Das Vichy-Regime der faschistischen Kollaborateure unter Marschall Pétain brachte dann sogar noch einmal einen empfindlichen Rückschritt mit seiner ganz auf Kirche und Familie, Haushalt und Kinder fixierten Rolle der französischen Frau. Folgerichtig gehörten dann die gleichen Rechte für Frauen zu den wichtigsten Prinzipien, auf die sich die breitgefächerten Bewegungen der Résistance, von den Kommunisten und Sozialisten über die verschiedenen bürgerlichen Parteien bis zu den Royalisten für das Nachkriegsfrankreich geeinigt hatten. Die einzige Ausnahme bildeten die linksliberalen Radikalsozialisten, die das Wahlrecht für Frauen ablehnten, weil sie überzeugt waren, daß die meisten Frauen noch zu stark unter dem Einfluß der Kirche stünden und zugunsten der Reaktion wählen würden.

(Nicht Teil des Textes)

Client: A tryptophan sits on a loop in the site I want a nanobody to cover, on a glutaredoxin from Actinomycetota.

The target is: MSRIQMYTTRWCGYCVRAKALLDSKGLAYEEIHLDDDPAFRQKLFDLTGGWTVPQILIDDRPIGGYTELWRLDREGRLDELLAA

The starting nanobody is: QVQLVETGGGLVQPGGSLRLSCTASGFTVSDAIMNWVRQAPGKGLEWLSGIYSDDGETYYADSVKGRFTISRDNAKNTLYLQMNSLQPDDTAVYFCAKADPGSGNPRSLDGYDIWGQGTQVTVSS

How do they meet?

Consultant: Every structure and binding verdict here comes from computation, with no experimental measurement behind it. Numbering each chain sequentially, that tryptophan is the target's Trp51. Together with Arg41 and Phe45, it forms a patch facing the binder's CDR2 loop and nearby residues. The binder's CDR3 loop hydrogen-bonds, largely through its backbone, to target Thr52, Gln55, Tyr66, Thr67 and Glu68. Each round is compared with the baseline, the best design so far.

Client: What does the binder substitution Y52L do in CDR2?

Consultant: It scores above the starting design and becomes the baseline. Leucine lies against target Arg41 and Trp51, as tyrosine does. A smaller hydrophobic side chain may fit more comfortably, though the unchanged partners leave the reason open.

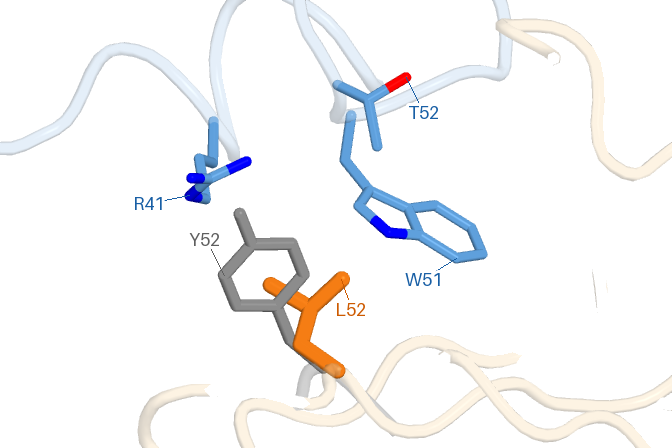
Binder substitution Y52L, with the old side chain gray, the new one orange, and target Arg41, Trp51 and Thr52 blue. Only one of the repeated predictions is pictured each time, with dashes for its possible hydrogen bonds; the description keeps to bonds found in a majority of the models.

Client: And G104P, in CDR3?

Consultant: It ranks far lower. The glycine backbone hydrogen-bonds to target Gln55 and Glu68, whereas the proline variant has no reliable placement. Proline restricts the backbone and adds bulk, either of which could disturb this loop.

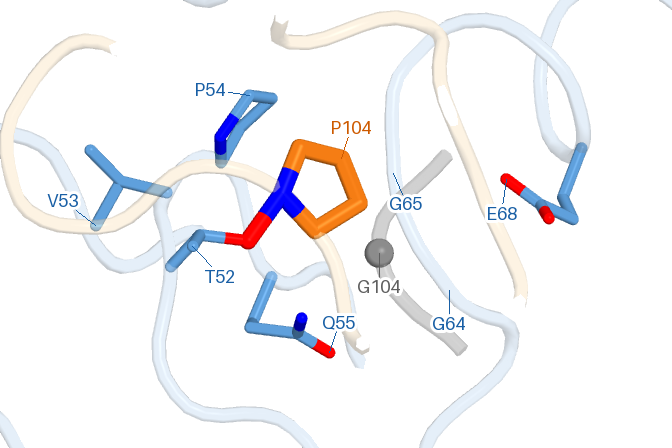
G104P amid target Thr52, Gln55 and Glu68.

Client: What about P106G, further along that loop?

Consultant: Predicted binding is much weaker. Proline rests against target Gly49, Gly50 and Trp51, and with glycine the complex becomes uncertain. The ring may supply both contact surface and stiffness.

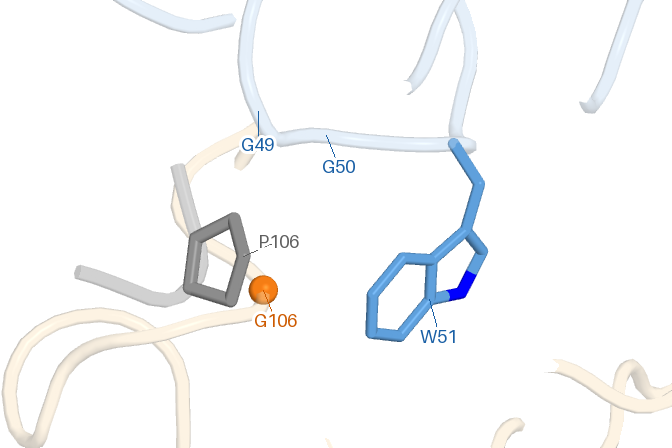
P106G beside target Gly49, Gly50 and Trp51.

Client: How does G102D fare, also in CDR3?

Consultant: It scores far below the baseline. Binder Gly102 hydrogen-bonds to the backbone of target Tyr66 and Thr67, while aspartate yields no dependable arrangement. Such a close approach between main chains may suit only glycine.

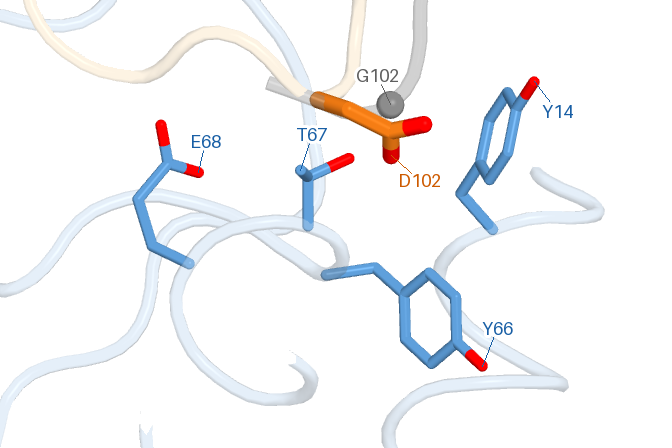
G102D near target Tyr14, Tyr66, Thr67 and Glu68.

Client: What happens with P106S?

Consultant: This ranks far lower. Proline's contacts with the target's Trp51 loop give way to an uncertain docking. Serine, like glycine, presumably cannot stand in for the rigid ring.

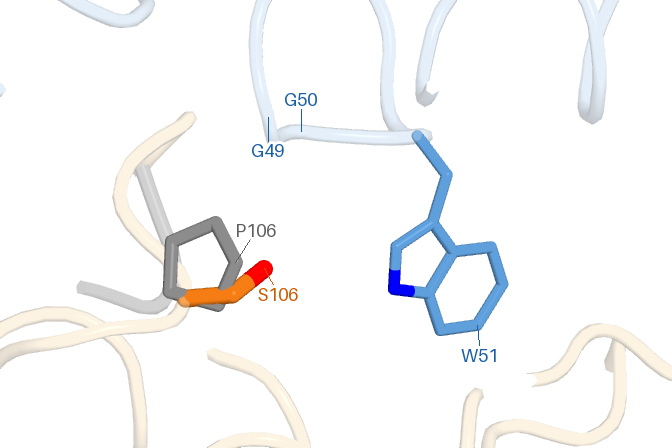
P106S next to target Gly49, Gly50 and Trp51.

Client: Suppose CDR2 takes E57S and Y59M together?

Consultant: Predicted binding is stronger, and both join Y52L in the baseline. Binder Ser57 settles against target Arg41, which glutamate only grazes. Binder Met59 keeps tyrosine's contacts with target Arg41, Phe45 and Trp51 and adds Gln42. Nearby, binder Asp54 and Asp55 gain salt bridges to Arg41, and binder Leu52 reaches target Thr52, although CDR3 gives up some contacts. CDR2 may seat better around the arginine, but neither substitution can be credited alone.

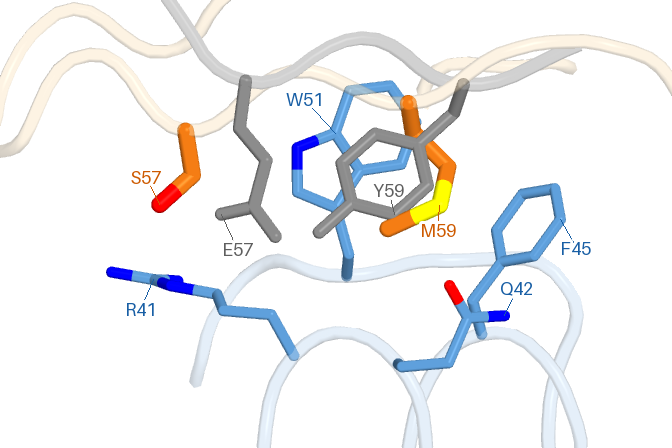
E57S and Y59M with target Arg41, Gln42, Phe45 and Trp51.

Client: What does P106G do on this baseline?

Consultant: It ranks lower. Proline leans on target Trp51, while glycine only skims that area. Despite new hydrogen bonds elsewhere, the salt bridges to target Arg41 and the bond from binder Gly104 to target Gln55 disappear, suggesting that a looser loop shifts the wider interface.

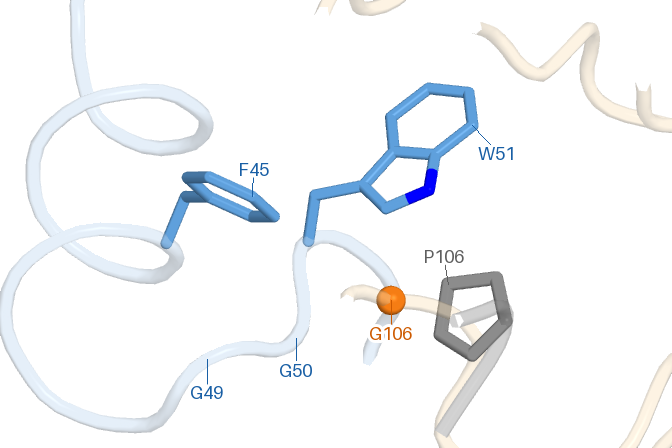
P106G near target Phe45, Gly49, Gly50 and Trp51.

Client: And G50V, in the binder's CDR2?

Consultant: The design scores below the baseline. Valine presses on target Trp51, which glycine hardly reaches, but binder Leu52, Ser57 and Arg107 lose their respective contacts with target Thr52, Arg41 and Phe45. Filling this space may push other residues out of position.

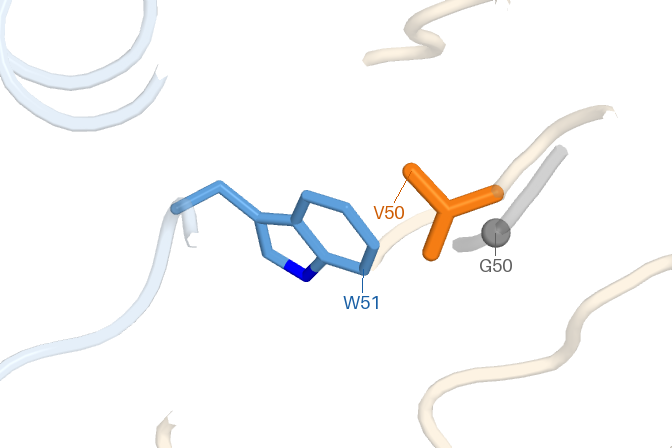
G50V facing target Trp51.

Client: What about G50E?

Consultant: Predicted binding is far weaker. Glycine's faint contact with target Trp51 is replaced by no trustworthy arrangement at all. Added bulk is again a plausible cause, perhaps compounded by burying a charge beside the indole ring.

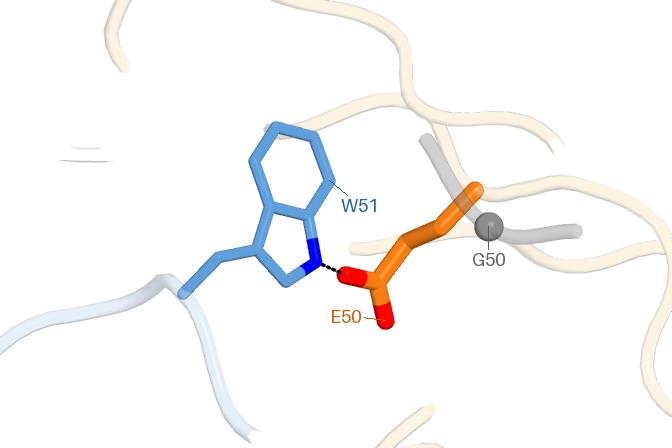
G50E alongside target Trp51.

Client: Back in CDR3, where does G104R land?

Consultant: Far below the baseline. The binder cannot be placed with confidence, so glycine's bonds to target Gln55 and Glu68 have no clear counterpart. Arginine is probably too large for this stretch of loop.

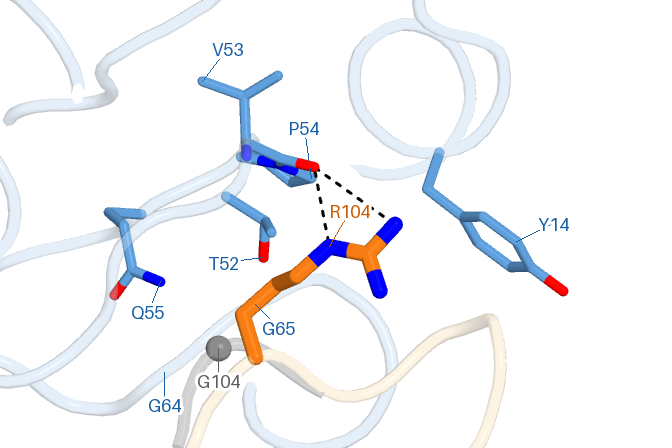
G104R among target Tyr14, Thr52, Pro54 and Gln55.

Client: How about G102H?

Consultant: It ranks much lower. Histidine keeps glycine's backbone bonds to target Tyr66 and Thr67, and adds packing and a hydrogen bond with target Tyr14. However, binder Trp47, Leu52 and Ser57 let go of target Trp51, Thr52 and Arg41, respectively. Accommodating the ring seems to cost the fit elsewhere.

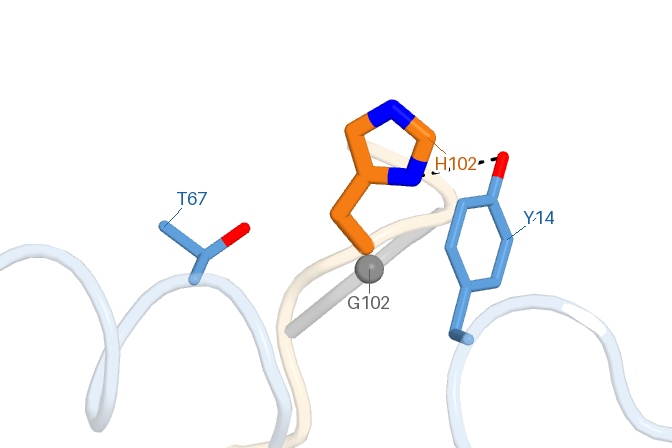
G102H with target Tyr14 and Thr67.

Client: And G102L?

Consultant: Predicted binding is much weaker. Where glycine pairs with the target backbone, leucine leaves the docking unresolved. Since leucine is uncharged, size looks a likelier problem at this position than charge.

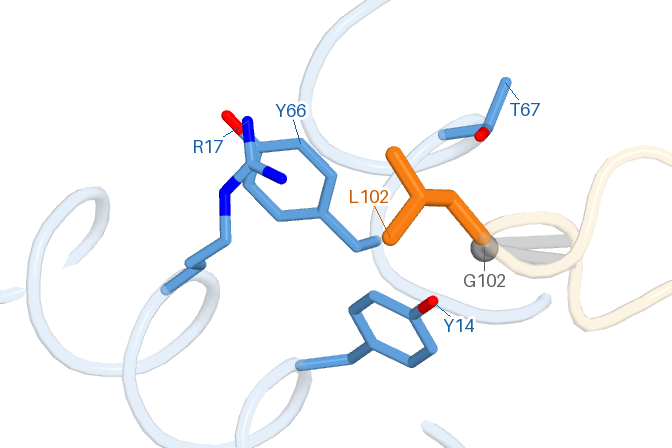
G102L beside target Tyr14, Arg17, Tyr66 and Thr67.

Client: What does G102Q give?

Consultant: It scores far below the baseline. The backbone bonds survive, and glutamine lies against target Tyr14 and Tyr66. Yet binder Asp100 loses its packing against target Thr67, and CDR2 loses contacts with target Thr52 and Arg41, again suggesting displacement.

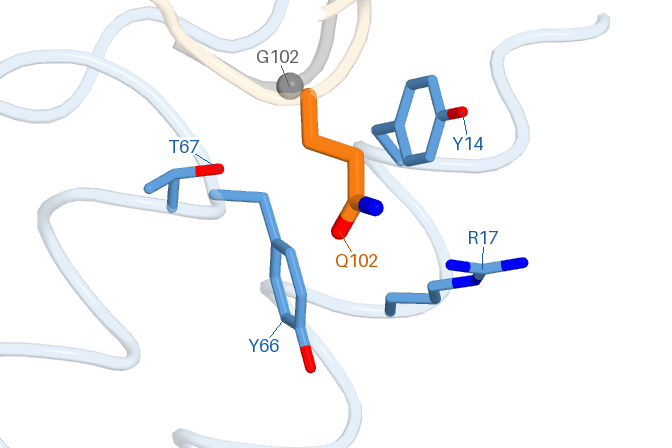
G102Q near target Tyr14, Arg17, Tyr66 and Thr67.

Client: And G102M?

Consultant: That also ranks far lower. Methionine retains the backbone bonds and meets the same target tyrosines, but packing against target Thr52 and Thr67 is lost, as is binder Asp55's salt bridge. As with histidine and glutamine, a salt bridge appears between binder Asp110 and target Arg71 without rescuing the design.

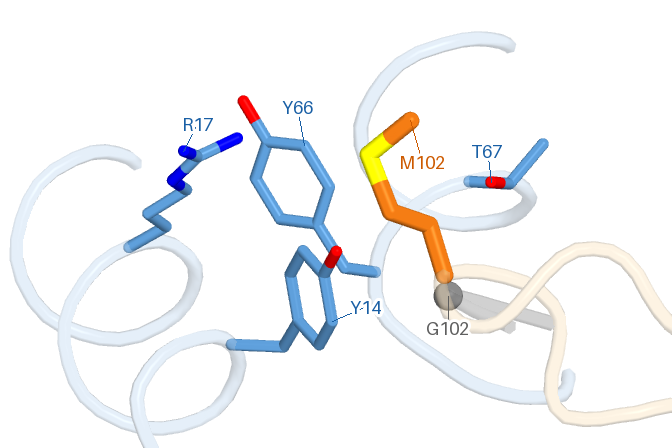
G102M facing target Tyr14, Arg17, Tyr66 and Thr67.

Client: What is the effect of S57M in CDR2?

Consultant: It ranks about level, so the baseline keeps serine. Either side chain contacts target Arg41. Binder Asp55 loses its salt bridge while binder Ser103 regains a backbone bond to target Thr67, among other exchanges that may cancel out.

Bei der ersten Nachkriegs-Parlamentswahl vom Oktober 1945 zogen neben 553 männlichen Abgeordneten erstmals auch 33 Frauen, davon 17 Frauen mit dem Mandat der Französischen Kommunistischen Partei (PCF), in die Gesetzgebende Versammlung ein. Der Frauenanteil erhöhte sich mit den Jahren immer mehr, und heute sind von den 577 Abgeordneten der Nationalversammlung 215 Frauen.

Doch das aktive und passive Wahlrecht löste längst noch nicht das Problem der Benachteiligung der französischen Frauen. Es erforderte noch erbitterte Auseinandersetzungen im Parlament und in der Öffentlichkeit, um schrittweise die nach wie vor bestehenden Ungleichheiten zu beseitigen.

So wurde erst 1965 ein Gesetz erlassen, nach dem Frauen auch ohne Zustimmung ihres Mannes einen Beruf ausüben, ihr eigenes Vermögen verwalten, ein Konto eröffnen und Schecks ausstellen dürfen. Erst seit 1967 ist Schwangerschaftsverhütung gesetzlich erlaubt und Schwangerschaftsabbruch seit 1975.

Völlig durchgesetzt ist die Gleichberechtigung immer noch nicht. Zwar gibt es inzwischen Gesetze und Selbstverpflichtungen über die paritätische Besetzung von Führungsposten in Politik und Wirtschaft, aber immer noch verdienen Frauen bei gleicher Arbeitszeit und Qualifizierung im Schnitt vier Prozent weniger als Männer, obwohl eigentlich per Gesetz seit 1972 gleiche Löhne vorgeschrieben sind.